WHAT YOU WILL DO ▸
Please transcribe the entries that follow exactly as they stand, skipping each picture.

DATA EXTRACT ▸
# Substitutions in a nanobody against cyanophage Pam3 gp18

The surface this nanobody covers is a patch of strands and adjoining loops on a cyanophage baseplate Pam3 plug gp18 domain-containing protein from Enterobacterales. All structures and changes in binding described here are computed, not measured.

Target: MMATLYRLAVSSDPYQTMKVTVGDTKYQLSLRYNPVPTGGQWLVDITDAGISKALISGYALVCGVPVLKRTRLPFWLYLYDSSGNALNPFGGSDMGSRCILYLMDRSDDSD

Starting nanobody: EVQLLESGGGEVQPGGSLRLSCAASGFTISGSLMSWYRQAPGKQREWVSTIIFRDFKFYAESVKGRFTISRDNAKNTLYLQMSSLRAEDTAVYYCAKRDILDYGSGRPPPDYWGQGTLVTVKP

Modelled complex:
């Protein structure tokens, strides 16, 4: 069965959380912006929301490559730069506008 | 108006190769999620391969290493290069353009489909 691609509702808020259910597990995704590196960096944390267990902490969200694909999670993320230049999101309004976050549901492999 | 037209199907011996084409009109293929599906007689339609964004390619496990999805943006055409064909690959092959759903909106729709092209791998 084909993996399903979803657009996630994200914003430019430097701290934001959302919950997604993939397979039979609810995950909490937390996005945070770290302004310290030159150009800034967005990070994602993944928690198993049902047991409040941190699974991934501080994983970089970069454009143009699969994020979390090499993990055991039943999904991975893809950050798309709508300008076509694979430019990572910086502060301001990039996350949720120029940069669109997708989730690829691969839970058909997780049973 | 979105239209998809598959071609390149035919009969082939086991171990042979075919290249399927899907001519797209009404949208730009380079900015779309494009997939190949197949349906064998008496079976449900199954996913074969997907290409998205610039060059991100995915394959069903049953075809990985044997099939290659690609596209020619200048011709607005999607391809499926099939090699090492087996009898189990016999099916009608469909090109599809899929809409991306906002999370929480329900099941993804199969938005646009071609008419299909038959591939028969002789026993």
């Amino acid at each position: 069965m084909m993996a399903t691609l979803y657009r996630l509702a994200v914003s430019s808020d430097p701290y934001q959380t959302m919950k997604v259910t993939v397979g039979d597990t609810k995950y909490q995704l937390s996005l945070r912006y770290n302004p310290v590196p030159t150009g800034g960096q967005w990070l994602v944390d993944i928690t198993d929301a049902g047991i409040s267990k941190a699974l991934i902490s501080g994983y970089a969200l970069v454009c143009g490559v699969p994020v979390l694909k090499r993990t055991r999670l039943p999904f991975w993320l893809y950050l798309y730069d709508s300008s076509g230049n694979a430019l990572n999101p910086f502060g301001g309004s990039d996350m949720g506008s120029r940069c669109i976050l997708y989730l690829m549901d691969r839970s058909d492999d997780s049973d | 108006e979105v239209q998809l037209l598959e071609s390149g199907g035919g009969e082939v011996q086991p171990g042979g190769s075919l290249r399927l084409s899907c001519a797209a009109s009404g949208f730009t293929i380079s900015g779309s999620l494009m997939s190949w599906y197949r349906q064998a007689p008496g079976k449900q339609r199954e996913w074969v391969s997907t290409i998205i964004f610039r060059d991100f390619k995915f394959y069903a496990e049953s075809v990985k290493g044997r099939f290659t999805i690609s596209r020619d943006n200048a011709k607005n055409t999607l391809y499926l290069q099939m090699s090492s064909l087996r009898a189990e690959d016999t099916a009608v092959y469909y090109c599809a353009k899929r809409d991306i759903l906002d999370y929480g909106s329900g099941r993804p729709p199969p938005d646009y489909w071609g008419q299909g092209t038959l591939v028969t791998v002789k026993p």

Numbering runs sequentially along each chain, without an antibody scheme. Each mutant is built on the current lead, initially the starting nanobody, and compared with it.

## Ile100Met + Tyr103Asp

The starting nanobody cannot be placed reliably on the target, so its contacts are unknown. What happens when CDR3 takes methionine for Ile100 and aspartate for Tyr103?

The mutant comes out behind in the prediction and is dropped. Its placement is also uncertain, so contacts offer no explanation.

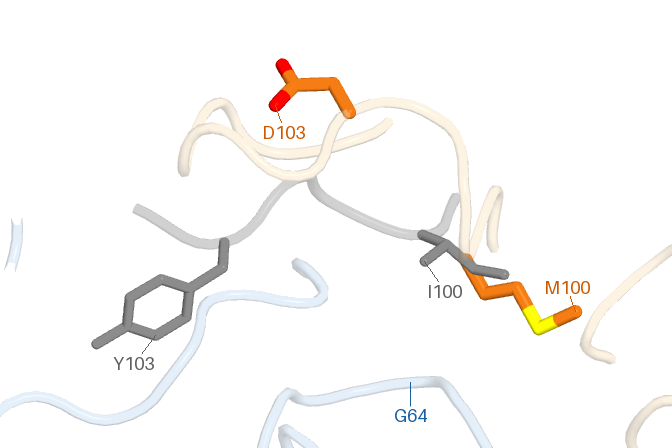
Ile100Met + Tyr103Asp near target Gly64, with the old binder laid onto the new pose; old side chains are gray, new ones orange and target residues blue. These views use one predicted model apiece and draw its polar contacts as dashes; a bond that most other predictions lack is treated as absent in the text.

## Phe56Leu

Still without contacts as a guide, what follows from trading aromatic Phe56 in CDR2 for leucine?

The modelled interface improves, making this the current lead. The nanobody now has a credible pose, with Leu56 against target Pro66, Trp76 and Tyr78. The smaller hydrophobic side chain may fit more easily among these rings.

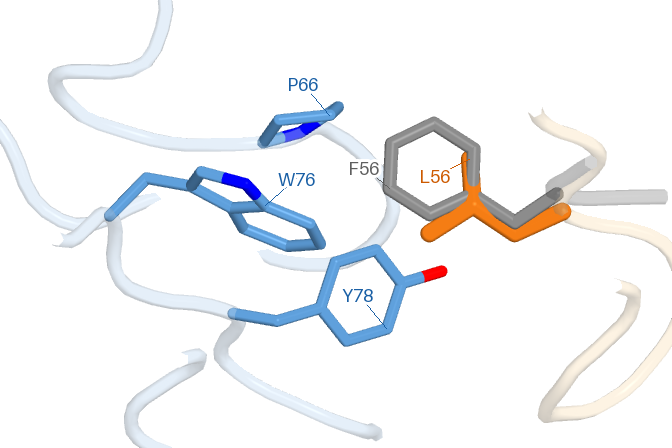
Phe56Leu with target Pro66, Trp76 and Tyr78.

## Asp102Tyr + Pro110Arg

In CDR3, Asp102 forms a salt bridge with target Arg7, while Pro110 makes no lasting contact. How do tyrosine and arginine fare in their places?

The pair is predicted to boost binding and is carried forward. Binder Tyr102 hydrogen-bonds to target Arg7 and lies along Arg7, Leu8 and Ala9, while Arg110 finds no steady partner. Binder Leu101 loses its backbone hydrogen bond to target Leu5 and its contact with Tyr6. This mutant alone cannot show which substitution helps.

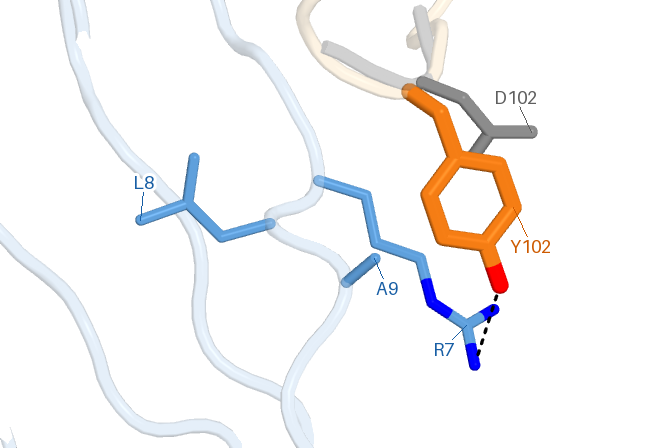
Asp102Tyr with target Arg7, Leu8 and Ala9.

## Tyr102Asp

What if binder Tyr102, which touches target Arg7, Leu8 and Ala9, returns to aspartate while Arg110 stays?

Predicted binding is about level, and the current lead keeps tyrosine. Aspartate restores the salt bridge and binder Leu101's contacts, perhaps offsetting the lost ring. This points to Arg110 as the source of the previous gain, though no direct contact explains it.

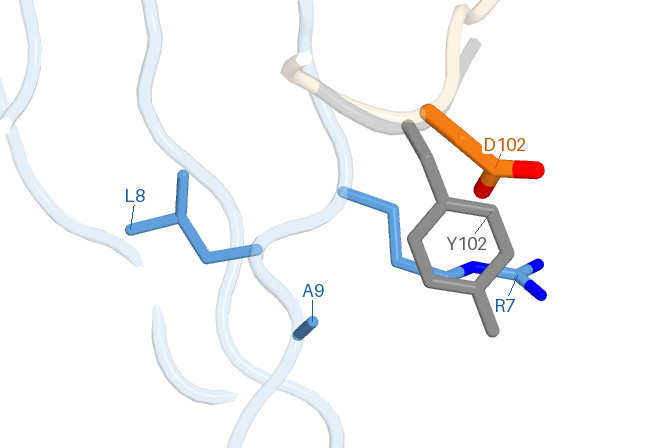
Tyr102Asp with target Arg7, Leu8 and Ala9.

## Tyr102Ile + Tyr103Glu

SOLVED EXERCISE ▸
# Substitutions in a nanobody against cyanophage Pam3 gp18

The surface this nanobody covers is a patch of strands and adjoining loops on a cyanophage baseplate Pam3 plug gp18 domain-containing protein from Enterobacterales. All structures and changes in binding described here are computed, not measured.

Target: MMATLYRLAVSSDPYQTMKVTVGDTKYQLSLRYNPVPTGGQWLVDITDAGISKALISGYALVCGVPVLKRTRLPFWLYLYDSSGNALNPFGGSDMGSRCILYLMDRSDDSD

Starting nanobody: EVQLLESGGGEVQPGGSLRLSCAASGFTISGSLMSWYRQAPGKQREWVSTIIFRDFKFYAESVKGRFTISRDNAKNTLYLQMSSLRAEDTAVYYCAKRDILDYGSGRPPPDYWGQGTLVTVKP

Modelled complex:
């Protein structure tokens, strides 16, 4: 069965959380912006929301490559730069506008 | 108006190769999620391969290493290069353009489909 691609509702808020259910597990995704590196960096944390267990902490969200694909999670993320230049999101309004976050549901492999 | 037209199907011996084409009109293929599906007689339609964004390619496990999805943006055409064909690959092959759903909106729709092209791998 084909993996399903979803657009996630994200914003430019430097701290934001959302919950997604993939397979039979609810995950909490937390996005945070770290302004310290030159150009800034967005990070994602993944928690198993049902047991409040941190699974991934501080994983970089970069454009143009699969994020979390090499993990055991039943999904991975893809950050798309709508300008076509694979430019990572910086502060301001990039996350949720120029940069669109997708989730690829691969839970058909997780049973 | 979105239209998809598959071609390149035919009969082939086991171990042979075919290249399927899907001519797209009404949208730009380079900015779309494009997939190949197949349906064998008496079976449900199954996913074969997907290409998205610039060059991100995915394959069903049953075809990985044997099939290659690609596209020619200048011709607005999607391809499926099939090699090492087996009898189990016999099916009608469909090109599809899929809409991306906002999370929480329900099941993804199969938005646009071609008419299909038959591939028969002789026993």
């Amino acid at each position: 069965m084909m993996a399903t691609l979803y657009r996630l509702a994200v914003s430019s808020d430097p701290y934001q959380t959302m919950k997604v259910t993939v397979g039979d597990t609810k995950y909490q995704l937390s996005l945070r912006y770290n302004p310290v590196p030159t150009g800034g960096q967005w990070l994602v944390d993944i928690t198993d929301a049902g047991i409040s267990k941190a699974l991934i902490s501080g994983y970089a969200l970069v454009c143009g490559v699969p994020v979390l694909k090499r993990t055991r999670l039943p999904f991975w993320l893809y950050l798309y730069d709508s300008s076509g230049n694979a430019l990572n999101p910086f502060g301001g309004s990039d996350m949720g506008s120029r940069c669109i976050l997708y989730l690829m549901d691969r839970s058909d492999d997780s049973d | 108006e979105v239209q998809l037209l598959e071609s390149g199907g035919g009969e082939v011996q086991p171990g042979g190769s075919l290249r399927l084409s899907c001519a797209a009109s009404g949208f730009t293929i380079s900015g779309s999620l494009m997939s190949w599906y197949r349906q064998a007689p008496g079976k449900q339609r199954e996913w074969v391969s997907t290409i998205i964004f610039r060059d991100f390619k995915f394959y069903a496990e049953s075809v990985k290493g044997r099939f290659t999805i690609s596209r020619d943006n200048a011709k607005n055409t999607l391809y499926l290069q099939m090699s090492s064909l087996r009898a189990e690959d016999t099916a009608v092959y469909y090109c599809a353009k899929r809409d991306i759903l906002d999370y929480g909106s329900g099941r993804p729709p199969p938005d646009y489909w071609g008419q299909g092209t038959l591939v028969t791998v002789k026993p």

Numbering runs sequentially along each chain, without an antibody scheme. Each mutant is built on the current lead, initially the starting nanobody, and compared with it.

## Ile100Met + Tyr103Asp

The starting nanobody cannot be placed reliably on the target, so its contacts are unknown. What happens when CDR3 takes methionine for Ile100 and aspartate for Tyr103?

The mutant comes out behind in the prediction and is dropped. Its placement is also uncertain, so contacts offer no explanation.

Ile100Met + Tyr103Asp near target Gly64, with the old binder laid onto the new pose; old side chains are gray, new ones orange and target residues blue. These views use one predicted model apiece and draw its polar contacts as dashes; a bond that most other predictions lack is treated as absent in the text.

## Phe56Leu

Still without contacts as a guide, what follows from trading aromatic Phe56 in CDR2 for leucine?

The modelled interface improves, making this the current lead. The nanobody now has a credible pose, with Leu56 against target Pro66, Trp76 and Tyr78. The smaller hydrophobic side chain may fit more easily among these rings.

Phe56Leu with target Pro66, Trp76 and Tyr78.

## Asp102Tyr + Pro110Arg

In CDR3, Asp102 forms a salt bridge with target Arg7, while Pro110 makes no lasting contact. How do tyrosine and arginine fare in their places?

The pair is predicted to boost binding and is carried forward. Binder Tyr102 hydrogen-bonds to target Arg7 and lies along Arg7, Leu8 and Ala9, while Arg110 finds no steady partner. Binder Leu101 loses its backbone hydrogen bond to target Leu5 and its contact with Tyr6. This mutant alone cannot show which substitution helps.

Asp102Tyr with target Arg7, Leu8 and Ala9.

## Tyr102Asp

What if binder Tyr102, which touches target Arg7, Leu8 and Ala9, returns to aspartate while Arg110 stays?

Predicted binding is about level, and the current lead keeps tyrosine. Aspartate restores the salt bridge and binder Leu101's contacts, perhaps offsetting the lost ring. This points to Arg110 as the source of the previous gain, though no direct contact explains it.

Tyr102Asp with target Arg7, Leu8 and Ala9.

## Tyr102Ile + Tyr103Glu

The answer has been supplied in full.